======== Dataset records ========

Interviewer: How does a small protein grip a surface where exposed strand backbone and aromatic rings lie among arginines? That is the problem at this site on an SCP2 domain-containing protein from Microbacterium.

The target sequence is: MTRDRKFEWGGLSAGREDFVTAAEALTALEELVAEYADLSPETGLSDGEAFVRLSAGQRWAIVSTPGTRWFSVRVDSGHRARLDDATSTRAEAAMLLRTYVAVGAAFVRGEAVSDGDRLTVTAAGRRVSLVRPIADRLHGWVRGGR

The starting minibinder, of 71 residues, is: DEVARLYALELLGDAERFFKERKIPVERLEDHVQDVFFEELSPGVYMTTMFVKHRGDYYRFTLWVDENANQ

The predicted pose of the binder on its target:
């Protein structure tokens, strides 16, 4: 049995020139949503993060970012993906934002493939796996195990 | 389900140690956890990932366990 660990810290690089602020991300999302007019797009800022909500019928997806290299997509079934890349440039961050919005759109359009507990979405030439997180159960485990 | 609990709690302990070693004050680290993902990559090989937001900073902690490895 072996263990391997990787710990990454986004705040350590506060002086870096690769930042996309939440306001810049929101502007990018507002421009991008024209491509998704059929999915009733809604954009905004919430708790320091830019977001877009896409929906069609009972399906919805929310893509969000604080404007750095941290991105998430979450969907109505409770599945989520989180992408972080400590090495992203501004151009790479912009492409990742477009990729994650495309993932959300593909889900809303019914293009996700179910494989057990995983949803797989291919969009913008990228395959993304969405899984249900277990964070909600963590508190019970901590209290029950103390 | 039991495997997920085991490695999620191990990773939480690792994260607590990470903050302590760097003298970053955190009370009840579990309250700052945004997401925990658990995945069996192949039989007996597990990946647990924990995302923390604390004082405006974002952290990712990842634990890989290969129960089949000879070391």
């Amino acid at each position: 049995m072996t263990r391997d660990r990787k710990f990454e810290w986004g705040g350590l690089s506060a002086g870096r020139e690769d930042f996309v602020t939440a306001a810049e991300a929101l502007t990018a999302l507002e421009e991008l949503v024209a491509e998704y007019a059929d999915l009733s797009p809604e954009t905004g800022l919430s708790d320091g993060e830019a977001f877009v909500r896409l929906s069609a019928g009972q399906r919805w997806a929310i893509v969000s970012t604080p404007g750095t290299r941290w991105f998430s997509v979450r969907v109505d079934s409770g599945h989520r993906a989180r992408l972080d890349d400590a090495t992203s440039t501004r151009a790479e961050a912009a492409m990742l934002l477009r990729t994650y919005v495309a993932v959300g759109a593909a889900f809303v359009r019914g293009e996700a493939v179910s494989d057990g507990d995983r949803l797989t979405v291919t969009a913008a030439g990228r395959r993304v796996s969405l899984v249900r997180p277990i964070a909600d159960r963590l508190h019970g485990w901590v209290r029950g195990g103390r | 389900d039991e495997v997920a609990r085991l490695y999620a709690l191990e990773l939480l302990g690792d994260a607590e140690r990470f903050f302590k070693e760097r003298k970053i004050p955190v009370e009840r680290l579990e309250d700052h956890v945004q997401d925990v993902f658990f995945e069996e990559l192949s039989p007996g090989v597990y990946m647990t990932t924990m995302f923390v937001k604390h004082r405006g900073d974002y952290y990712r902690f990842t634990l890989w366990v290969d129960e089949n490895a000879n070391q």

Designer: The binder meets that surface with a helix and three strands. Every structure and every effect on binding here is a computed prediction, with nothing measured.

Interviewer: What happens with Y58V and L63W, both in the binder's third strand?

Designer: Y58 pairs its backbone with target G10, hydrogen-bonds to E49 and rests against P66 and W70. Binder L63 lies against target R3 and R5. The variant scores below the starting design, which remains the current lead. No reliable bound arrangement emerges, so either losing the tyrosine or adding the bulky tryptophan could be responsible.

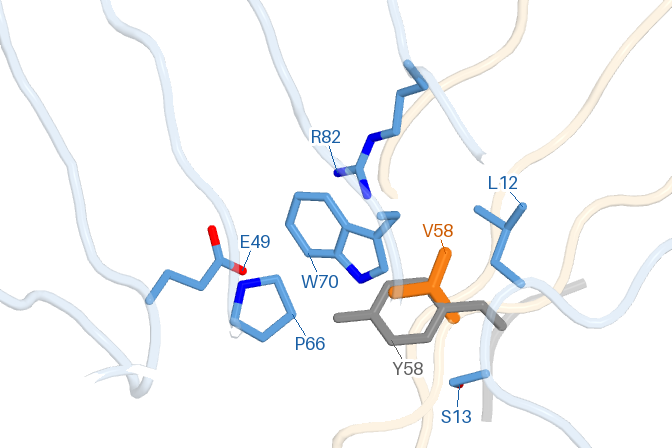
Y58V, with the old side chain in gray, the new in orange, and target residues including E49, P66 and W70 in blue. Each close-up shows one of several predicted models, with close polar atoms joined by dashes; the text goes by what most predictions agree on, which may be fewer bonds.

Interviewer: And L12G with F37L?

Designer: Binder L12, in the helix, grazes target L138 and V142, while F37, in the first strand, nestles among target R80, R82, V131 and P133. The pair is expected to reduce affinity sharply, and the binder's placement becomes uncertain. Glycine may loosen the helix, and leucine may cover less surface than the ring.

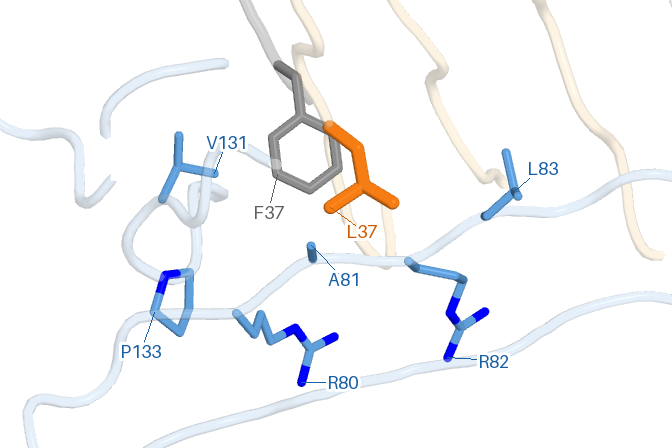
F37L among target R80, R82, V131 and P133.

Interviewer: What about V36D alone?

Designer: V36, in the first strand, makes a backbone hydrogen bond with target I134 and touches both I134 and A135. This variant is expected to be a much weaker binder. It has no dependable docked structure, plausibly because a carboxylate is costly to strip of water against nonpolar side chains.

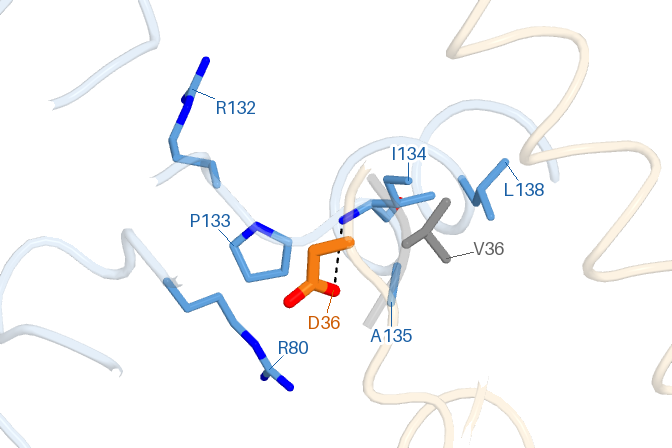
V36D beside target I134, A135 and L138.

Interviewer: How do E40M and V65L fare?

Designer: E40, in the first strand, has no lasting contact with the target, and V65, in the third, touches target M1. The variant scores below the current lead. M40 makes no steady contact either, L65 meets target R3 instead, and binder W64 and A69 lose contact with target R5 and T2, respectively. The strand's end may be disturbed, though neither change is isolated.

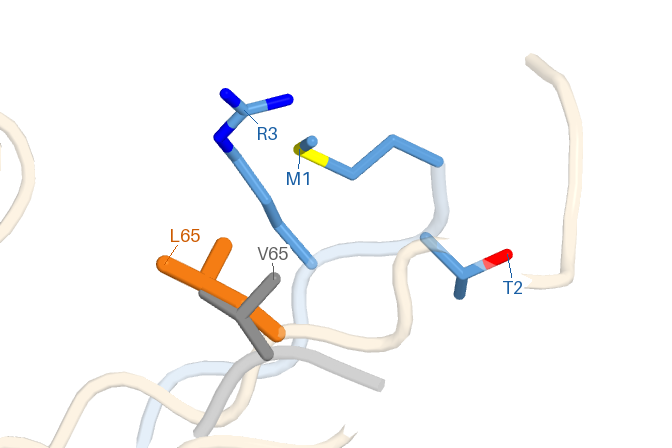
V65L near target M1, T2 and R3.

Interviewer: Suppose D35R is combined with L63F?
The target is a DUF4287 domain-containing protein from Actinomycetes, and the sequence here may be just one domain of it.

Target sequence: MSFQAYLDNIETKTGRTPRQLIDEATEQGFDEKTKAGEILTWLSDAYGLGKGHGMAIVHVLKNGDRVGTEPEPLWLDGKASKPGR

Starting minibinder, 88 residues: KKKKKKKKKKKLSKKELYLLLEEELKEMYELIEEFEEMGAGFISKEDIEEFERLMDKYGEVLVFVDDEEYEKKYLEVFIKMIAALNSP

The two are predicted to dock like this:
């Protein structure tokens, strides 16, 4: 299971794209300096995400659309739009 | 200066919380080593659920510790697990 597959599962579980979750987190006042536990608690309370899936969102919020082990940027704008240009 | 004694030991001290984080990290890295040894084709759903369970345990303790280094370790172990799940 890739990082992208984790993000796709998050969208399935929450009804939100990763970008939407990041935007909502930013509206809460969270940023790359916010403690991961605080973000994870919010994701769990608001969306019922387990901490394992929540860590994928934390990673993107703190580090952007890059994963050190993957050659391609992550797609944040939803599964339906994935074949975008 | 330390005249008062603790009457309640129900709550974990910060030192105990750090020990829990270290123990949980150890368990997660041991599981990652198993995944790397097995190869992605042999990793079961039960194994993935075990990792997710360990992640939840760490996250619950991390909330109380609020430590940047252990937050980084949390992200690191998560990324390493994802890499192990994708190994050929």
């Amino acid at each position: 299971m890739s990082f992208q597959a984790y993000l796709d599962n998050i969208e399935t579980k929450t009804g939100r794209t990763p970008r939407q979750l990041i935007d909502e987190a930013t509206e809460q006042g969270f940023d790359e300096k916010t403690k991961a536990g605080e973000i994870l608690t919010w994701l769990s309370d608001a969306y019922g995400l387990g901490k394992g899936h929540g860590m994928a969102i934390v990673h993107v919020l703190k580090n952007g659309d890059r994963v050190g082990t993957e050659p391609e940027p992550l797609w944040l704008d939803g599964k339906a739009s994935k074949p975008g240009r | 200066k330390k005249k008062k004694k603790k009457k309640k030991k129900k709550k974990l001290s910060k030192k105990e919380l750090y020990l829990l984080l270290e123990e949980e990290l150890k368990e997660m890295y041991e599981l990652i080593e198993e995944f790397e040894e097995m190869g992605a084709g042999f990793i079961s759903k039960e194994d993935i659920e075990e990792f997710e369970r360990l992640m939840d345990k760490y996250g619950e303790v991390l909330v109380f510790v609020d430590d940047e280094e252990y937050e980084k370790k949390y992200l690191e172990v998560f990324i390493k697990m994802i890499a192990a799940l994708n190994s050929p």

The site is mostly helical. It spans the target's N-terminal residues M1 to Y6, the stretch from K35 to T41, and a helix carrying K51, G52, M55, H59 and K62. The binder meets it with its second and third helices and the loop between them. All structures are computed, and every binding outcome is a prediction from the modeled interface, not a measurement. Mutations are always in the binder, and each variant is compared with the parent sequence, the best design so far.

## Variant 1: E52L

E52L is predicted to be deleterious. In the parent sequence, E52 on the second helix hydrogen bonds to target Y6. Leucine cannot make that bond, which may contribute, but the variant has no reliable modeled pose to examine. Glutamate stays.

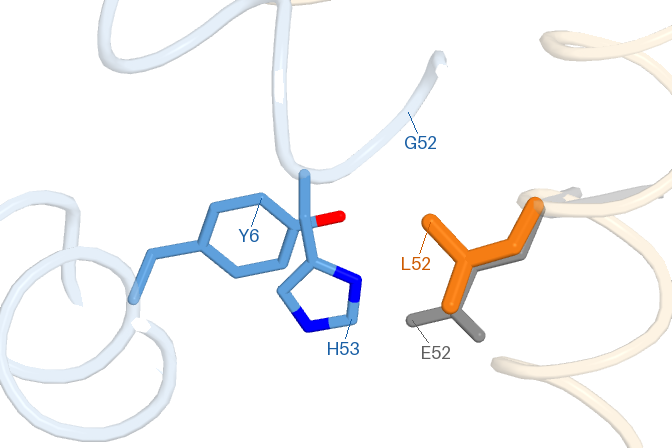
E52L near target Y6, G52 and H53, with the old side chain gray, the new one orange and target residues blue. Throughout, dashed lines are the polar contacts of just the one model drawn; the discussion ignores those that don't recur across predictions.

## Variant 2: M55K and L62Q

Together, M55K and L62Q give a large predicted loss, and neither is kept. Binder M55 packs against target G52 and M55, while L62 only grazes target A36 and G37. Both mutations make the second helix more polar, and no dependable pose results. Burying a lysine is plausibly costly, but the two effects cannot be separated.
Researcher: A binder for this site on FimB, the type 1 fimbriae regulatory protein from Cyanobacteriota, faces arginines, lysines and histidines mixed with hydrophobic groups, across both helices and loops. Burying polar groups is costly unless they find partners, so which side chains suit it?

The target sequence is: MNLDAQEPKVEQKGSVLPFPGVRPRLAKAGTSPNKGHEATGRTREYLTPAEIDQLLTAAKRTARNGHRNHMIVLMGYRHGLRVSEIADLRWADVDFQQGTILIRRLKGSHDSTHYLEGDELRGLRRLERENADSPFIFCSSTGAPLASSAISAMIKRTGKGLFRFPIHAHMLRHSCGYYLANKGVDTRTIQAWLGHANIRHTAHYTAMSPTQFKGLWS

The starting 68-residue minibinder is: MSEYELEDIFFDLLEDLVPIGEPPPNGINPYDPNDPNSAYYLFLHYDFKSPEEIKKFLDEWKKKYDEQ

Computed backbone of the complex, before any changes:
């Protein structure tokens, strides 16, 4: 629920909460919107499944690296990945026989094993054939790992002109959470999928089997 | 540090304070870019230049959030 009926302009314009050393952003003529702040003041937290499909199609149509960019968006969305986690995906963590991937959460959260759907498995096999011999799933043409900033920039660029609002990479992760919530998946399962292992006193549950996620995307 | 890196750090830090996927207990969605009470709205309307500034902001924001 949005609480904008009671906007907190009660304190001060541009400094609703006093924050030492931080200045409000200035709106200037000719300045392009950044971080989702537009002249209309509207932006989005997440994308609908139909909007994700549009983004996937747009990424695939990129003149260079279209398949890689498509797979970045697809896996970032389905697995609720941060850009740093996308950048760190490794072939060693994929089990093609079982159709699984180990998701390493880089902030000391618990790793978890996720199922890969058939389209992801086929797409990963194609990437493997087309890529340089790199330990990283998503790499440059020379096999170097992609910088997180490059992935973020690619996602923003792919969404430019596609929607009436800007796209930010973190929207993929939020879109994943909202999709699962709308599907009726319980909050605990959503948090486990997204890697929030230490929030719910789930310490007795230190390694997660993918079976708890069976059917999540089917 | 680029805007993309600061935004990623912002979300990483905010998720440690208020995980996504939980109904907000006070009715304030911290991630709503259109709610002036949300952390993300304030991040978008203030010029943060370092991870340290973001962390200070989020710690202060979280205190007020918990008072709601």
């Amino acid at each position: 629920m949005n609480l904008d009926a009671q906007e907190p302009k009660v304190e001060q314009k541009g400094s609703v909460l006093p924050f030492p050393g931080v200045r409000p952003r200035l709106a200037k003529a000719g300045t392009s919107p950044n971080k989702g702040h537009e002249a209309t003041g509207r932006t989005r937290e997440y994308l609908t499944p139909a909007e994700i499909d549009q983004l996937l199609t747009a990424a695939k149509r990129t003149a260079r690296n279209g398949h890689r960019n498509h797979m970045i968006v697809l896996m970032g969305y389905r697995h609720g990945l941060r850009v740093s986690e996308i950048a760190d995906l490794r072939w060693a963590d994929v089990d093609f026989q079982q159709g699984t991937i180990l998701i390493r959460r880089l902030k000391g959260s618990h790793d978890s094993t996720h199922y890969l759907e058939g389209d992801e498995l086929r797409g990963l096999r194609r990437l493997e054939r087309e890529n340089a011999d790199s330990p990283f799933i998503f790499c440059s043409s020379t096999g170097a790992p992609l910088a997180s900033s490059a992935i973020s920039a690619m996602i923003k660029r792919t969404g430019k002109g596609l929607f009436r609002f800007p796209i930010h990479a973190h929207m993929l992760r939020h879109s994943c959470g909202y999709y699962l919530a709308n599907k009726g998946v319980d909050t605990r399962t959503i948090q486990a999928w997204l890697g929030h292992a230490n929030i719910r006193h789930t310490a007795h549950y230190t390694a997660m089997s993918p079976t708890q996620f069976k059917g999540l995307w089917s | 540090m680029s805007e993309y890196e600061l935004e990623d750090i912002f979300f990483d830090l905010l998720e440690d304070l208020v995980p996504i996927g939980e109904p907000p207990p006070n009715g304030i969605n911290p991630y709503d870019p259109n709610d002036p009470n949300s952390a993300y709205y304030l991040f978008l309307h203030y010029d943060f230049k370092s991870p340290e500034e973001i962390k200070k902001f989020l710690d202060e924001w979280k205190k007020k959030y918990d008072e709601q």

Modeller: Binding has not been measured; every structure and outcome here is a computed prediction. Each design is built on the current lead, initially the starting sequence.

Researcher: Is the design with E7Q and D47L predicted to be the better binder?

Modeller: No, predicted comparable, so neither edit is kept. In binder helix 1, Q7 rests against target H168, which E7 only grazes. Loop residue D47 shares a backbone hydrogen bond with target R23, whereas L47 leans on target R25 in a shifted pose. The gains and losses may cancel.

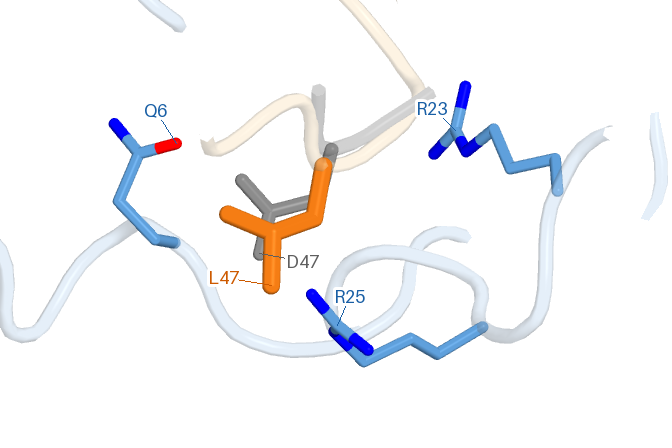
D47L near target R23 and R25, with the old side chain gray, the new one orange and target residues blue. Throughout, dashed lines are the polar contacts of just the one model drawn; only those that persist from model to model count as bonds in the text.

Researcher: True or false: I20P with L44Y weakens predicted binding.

========

Try it :: Return, word for word, the lines of the data above from the line with "Modeller: Binding has" through the line with "Researcher: Is the", inclusive.

Task output ::
Modeller: Binding has not been measured; every structure and outcome here is a computed prediction. Each design is built on the current lead, initially the starting sequence.

Researcher: Is the design with E7Q and D47L predicted to be the better binder?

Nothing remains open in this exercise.